In 1880, Jamar (Ario Bayu) and Suwo (Yoshi Sudarso) were exiled to the American Wild West from their Java home after their father, the Sultan, was overthrown and murdered. These badass brothers, with their equally tough uncle (Tio Pakusadewo), return to their native land to right that terrible injustice in “Buffalo Boys.”
Producer turned debut action feature director/co-writer Mike Wiluan, with screenwriter Raymond Lee, did their homework in this Indonesian smashup between “The Seven Samurai” and “The Magnificent Seven.” And, it blends well this historical homage to American westerns and Asian martial arts films.
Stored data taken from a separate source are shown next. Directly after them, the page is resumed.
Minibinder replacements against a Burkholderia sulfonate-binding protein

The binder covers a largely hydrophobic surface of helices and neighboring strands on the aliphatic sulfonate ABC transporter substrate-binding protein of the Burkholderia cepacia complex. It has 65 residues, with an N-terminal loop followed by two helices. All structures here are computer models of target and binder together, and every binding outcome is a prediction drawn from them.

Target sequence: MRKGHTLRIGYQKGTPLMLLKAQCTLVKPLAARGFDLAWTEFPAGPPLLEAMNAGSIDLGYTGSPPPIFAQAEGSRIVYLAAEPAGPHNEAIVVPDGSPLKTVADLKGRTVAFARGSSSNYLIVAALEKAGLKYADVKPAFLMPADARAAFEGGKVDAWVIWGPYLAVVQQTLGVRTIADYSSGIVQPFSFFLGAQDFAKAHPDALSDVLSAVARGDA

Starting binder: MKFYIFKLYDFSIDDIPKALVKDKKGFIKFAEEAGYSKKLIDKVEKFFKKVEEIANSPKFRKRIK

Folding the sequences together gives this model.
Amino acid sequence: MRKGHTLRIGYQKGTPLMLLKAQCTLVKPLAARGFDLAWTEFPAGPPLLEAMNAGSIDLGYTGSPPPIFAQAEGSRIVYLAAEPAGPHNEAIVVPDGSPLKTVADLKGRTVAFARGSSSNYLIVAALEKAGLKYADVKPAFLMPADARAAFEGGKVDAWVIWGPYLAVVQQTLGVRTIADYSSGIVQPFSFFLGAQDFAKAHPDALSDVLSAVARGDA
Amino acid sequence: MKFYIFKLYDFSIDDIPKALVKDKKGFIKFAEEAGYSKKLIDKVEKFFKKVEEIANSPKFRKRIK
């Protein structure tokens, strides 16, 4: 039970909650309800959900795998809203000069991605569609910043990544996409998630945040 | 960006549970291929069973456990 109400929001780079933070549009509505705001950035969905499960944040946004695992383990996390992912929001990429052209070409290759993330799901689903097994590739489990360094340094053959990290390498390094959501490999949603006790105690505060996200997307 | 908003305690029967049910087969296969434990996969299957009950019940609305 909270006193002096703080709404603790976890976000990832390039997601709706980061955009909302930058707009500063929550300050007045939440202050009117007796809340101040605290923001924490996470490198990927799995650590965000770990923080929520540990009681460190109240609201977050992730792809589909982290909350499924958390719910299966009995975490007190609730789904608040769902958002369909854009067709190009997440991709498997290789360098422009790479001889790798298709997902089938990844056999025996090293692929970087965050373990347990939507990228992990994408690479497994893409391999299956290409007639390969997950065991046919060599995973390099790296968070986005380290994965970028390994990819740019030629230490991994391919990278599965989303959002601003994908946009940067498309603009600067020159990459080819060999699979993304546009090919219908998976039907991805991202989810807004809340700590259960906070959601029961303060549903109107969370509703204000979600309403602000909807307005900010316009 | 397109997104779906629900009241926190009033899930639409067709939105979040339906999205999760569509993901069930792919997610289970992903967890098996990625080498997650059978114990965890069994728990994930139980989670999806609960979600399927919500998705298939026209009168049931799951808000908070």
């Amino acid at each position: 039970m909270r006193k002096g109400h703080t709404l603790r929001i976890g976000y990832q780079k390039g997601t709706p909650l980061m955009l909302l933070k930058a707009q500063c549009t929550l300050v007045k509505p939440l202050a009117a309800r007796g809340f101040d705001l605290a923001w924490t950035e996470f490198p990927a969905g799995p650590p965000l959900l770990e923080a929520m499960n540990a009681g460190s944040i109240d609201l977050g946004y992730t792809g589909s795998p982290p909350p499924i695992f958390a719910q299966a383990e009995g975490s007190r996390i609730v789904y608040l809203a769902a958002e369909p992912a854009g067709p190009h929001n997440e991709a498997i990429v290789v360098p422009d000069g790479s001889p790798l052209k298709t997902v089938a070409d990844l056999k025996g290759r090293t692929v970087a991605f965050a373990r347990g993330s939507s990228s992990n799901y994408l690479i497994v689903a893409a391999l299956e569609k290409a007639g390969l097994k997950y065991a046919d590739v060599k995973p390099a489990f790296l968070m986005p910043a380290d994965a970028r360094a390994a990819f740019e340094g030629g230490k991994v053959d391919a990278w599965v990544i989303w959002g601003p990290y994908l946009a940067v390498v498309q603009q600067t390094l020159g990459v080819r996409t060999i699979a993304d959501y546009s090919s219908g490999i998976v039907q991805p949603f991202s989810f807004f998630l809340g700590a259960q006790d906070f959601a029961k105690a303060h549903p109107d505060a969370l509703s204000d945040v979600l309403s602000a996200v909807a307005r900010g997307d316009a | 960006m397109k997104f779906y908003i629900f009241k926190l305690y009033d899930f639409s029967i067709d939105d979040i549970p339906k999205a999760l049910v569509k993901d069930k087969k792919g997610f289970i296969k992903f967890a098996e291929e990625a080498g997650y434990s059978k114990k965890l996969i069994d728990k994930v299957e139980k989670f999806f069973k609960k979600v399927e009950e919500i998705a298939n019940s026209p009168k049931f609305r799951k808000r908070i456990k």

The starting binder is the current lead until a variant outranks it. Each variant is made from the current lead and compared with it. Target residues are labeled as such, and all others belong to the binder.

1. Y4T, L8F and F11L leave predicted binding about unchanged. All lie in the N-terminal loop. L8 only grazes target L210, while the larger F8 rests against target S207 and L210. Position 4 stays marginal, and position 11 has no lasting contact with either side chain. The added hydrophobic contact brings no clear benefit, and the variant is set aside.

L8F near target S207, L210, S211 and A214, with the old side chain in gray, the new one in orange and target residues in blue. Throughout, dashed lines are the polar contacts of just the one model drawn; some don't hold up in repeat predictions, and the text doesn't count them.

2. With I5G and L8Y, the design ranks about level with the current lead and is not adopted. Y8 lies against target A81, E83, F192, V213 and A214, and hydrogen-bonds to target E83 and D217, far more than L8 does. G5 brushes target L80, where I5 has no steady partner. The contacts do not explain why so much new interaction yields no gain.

The film begins aboard a train crossing the western American territories as Suwo and Jamar are attacked by a gang of nefarious bad guys. They dispatch them all in the first of the film’s many action scenes and shootouts. Jump six months later and Jamar, Suwo and their uncle Arana arrive in Java to avenge their late father.
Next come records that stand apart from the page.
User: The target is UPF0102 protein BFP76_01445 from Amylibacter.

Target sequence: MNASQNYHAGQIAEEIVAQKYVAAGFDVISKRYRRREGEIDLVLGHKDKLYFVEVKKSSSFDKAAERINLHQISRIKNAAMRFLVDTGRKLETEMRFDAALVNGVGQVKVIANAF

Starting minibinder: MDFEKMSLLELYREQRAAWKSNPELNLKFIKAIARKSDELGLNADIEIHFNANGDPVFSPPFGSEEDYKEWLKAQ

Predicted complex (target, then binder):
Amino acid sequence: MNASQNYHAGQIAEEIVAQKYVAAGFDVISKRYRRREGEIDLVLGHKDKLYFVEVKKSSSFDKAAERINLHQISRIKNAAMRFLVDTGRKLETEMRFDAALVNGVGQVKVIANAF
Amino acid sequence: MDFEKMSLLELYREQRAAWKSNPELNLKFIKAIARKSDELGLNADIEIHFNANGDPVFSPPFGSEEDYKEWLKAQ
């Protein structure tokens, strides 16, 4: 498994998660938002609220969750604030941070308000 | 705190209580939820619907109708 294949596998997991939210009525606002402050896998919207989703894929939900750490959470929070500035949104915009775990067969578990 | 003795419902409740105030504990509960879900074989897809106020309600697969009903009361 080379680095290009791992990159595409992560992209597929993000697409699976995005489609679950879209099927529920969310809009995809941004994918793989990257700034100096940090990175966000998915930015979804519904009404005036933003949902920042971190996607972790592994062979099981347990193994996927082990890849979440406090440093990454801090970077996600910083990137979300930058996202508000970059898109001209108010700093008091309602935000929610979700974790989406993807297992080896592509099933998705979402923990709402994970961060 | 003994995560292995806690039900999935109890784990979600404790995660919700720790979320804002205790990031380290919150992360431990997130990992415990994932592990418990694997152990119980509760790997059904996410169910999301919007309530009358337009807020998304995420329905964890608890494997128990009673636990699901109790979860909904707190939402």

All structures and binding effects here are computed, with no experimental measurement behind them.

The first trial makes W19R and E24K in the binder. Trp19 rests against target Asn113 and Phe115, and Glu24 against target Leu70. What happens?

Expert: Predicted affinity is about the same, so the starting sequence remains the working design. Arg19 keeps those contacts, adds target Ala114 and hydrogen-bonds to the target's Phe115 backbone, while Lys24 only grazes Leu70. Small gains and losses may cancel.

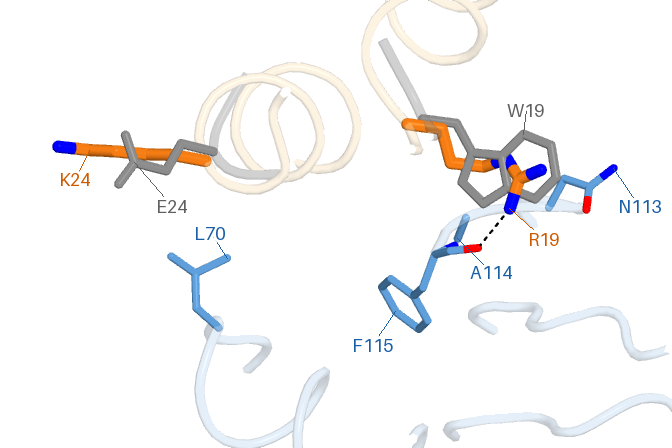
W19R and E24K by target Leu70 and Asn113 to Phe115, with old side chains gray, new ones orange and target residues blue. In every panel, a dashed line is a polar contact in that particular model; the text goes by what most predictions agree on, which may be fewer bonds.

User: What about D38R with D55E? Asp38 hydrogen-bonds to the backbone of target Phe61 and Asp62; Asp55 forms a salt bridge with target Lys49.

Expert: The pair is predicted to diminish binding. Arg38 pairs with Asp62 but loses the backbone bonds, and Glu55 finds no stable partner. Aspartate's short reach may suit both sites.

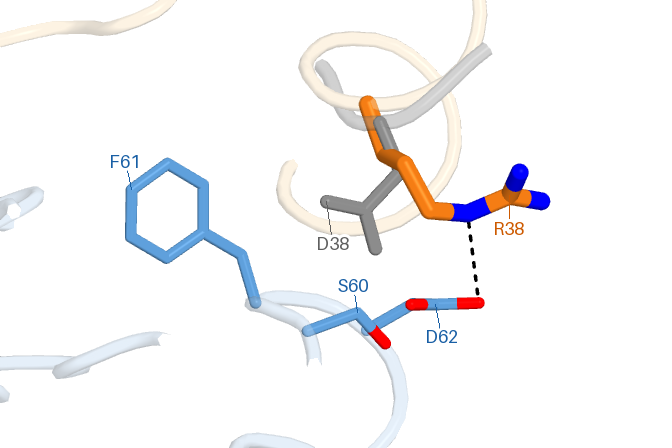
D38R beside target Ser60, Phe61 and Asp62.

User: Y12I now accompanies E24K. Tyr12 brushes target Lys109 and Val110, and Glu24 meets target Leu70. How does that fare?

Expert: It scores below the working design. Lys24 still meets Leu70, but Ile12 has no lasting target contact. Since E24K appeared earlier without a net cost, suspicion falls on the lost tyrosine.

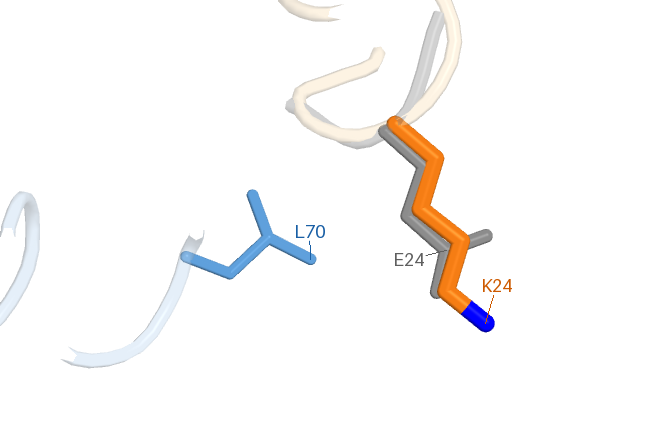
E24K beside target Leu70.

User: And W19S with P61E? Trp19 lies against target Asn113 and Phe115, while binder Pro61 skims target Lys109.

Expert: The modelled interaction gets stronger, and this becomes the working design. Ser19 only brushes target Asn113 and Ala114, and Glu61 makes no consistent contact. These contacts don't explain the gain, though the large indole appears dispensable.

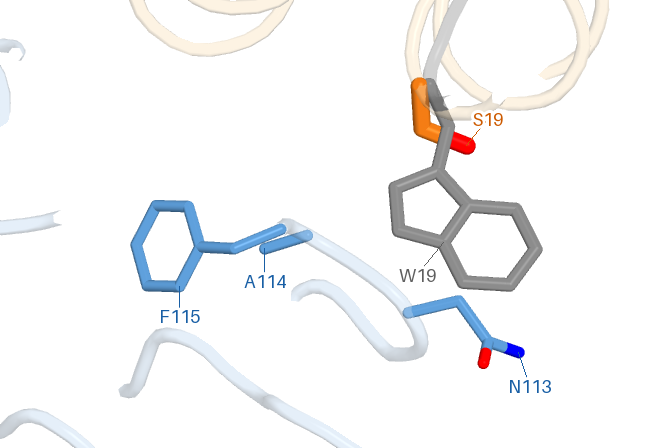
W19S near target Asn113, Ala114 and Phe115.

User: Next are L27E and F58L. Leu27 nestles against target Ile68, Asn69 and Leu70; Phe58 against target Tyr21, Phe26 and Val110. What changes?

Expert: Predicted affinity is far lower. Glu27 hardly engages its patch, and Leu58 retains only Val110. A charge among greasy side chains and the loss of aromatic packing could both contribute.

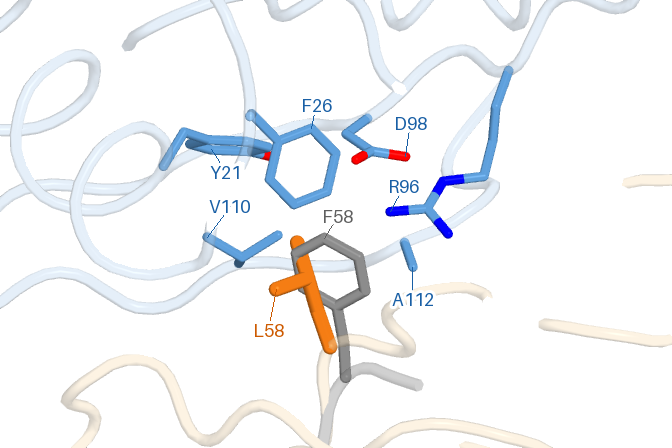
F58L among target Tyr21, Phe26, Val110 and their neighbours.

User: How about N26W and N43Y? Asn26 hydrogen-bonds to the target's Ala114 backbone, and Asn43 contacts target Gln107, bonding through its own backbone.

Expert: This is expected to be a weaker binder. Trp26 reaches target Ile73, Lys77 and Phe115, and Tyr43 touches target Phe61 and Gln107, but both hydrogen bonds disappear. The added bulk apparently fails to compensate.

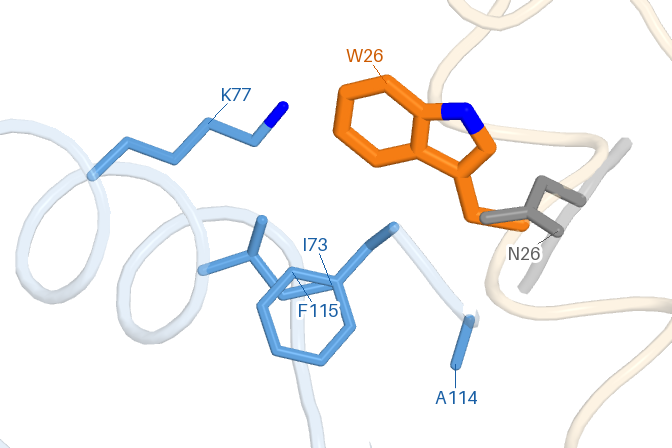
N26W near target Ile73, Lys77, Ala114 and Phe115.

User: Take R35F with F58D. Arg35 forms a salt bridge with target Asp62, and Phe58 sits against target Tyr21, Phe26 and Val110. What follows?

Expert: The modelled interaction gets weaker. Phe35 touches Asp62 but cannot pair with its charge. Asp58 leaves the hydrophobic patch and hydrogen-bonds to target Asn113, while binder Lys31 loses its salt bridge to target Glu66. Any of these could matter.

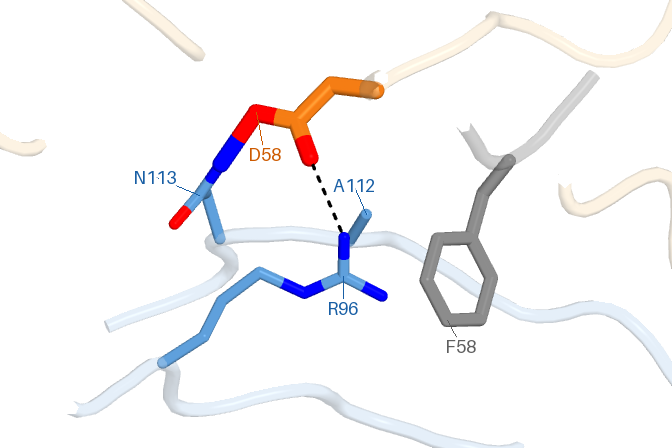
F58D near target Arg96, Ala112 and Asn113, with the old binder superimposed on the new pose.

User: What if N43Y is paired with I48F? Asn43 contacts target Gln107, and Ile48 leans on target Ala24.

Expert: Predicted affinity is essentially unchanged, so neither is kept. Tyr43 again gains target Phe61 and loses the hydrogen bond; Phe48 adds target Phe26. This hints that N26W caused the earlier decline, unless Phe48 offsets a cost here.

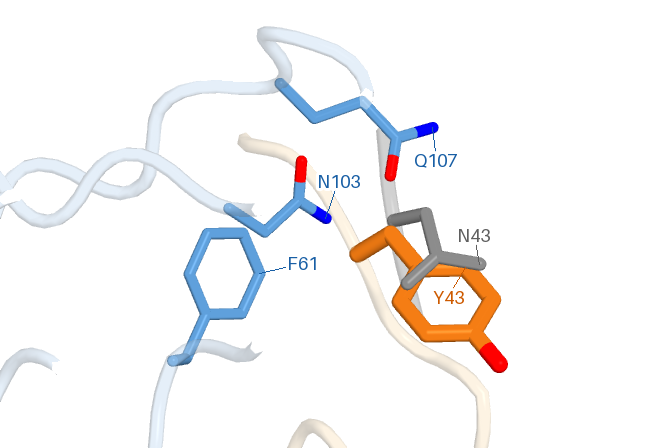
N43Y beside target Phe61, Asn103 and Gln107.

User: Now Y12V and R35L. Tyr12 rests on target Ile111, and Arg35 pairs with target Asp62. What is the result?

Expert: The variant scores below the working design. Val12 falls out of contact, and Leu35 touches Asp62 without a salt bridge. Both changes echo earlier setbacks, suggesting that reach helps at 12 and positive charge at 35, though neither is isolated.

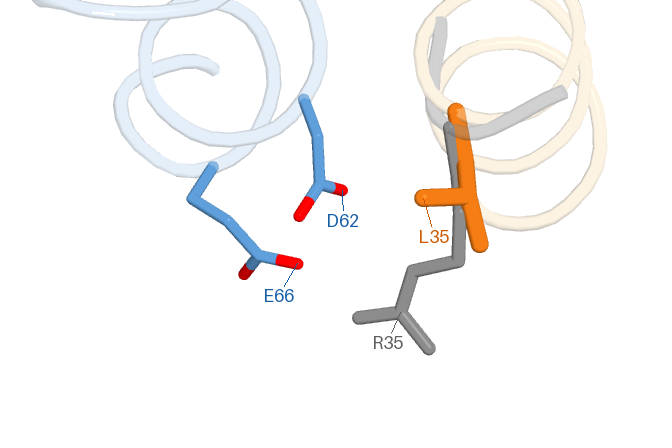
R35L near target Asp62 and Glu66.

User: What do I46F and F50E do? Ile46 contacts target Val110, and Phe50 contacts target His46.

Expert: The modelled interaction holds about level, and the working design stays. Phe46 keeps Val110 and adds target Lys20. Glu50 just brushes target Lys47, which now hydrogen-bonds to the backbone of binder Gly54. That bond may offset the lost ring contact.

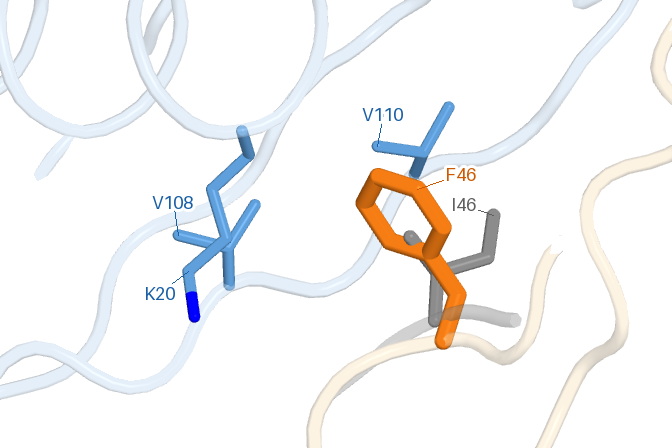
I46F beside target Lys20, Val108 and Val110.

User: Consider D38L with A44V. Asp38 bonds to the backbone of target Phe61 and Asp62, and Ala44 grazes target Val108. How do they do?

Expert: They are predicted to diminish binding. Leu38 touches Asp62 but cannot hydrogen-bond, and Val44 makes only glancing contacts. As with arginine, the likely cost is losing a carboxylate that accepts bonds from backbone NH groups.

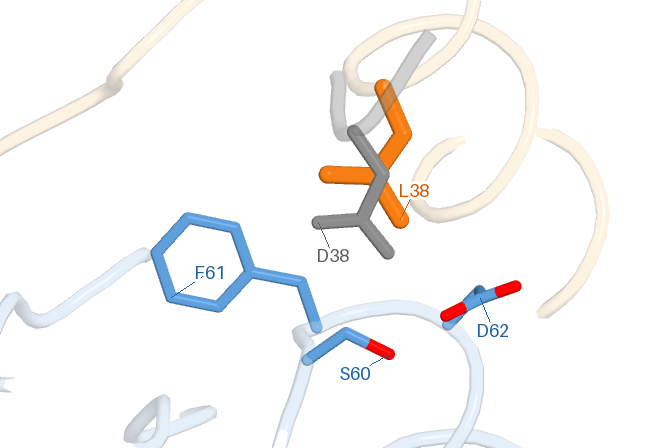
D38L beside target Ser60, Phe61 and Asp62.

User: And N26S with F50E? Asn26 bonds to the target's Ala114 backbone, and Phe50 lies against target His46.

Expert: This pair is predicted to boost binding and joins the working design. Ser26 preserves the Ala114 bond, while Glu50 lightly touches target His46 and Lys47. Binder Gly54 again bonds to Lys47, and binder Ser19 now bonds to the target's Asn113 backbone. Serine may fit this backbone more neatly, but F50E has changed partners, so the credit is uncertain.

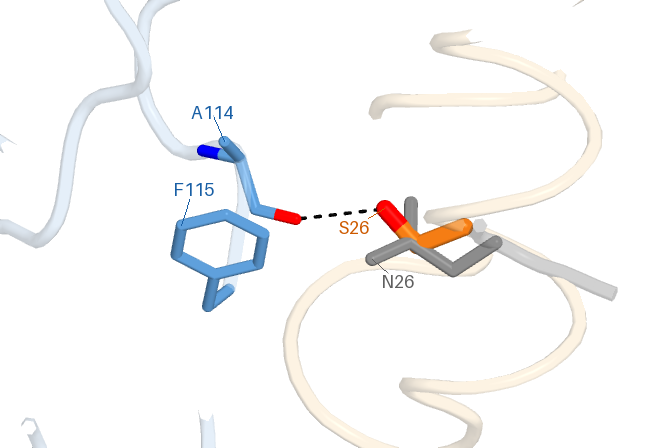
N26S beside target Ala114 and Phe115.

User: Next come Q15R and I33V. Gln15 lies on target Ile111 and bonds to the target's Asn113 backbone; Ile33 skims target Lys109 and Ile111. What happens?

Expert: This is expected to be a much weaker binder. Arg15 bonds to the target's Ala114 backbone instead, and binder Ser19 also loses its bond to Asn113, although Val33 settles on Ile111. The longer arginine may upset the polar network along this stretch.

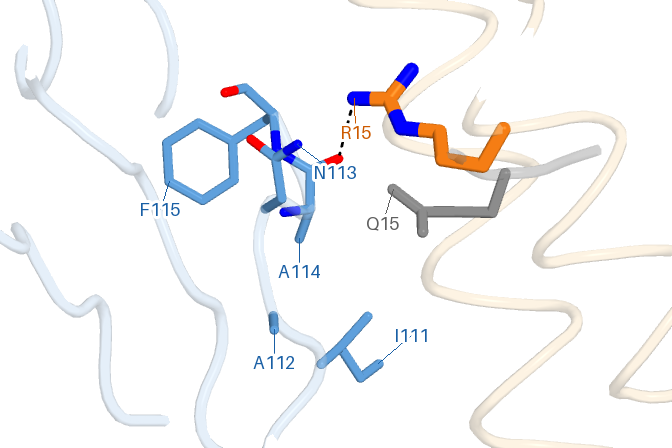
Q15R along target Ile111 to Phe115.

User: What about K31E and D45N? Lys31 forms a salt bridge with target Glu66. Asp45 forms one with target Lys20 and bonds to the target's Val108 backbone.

The East meets West story has our heroes lay down the gauntlet to defy the Dutch overlords, let by the dastardly Van Trach (Reinout Bussemaker), who have enslaved the villagers to grow the profitable opium poppies instead of the rice they need to survive. To this end, the Magnificent Three, with the help of buffalo-riding femme archer, Kiona (Pevita Pearce), take on the army of bad guys with an arsenal of firepower that boggles the mind. Of course, all of that armament, some of it fantastical, comes in to play in the extended shootouts, firefights and swordplay.
As expected, good wins over evil and the charismatic and capable brothers ride off into the sunset…but, is that the end of their adventures? I give it a B-.
After the murder of their father, a sultan, by Dutch colonialists in the mid nineteenth century, Jamar (Ario Bayu) and Suwo (Yoshi Sudarso) flee to California under the care of their uncle, Arana (Tio Pakusadewo). After learning the skills of the Wild West, the trio return for revenge, but the suppression of their people by the murderous Captain Van Trach (Reinout Bussemaker) raises the stakes for the brothers who will become known as the "Buffalo Boys."
It's a funny coincidence that two Southeast Asian Foreign Language submissions are for films that blend their own culture with the American Western (the other being Indonesia's "Marlina the Murderer in Four Acts"). Singapore's cowriter (with Raymond Lee)/director Mike Wiluan fumbles a bit with tone with a film that initially seems like a Jackie Chan vehicle before morphing into a brutally violent indictment of Dutch colonialism. He definitely has a talent for staging action scenes, though, the first half of his film the very definition of 'action packed.' Be prepared for fight scenes featuring chains, knives, swords, guns and just about anything else at hand, but be forewarned that the violence, especially against women, is disturbingly sadistic.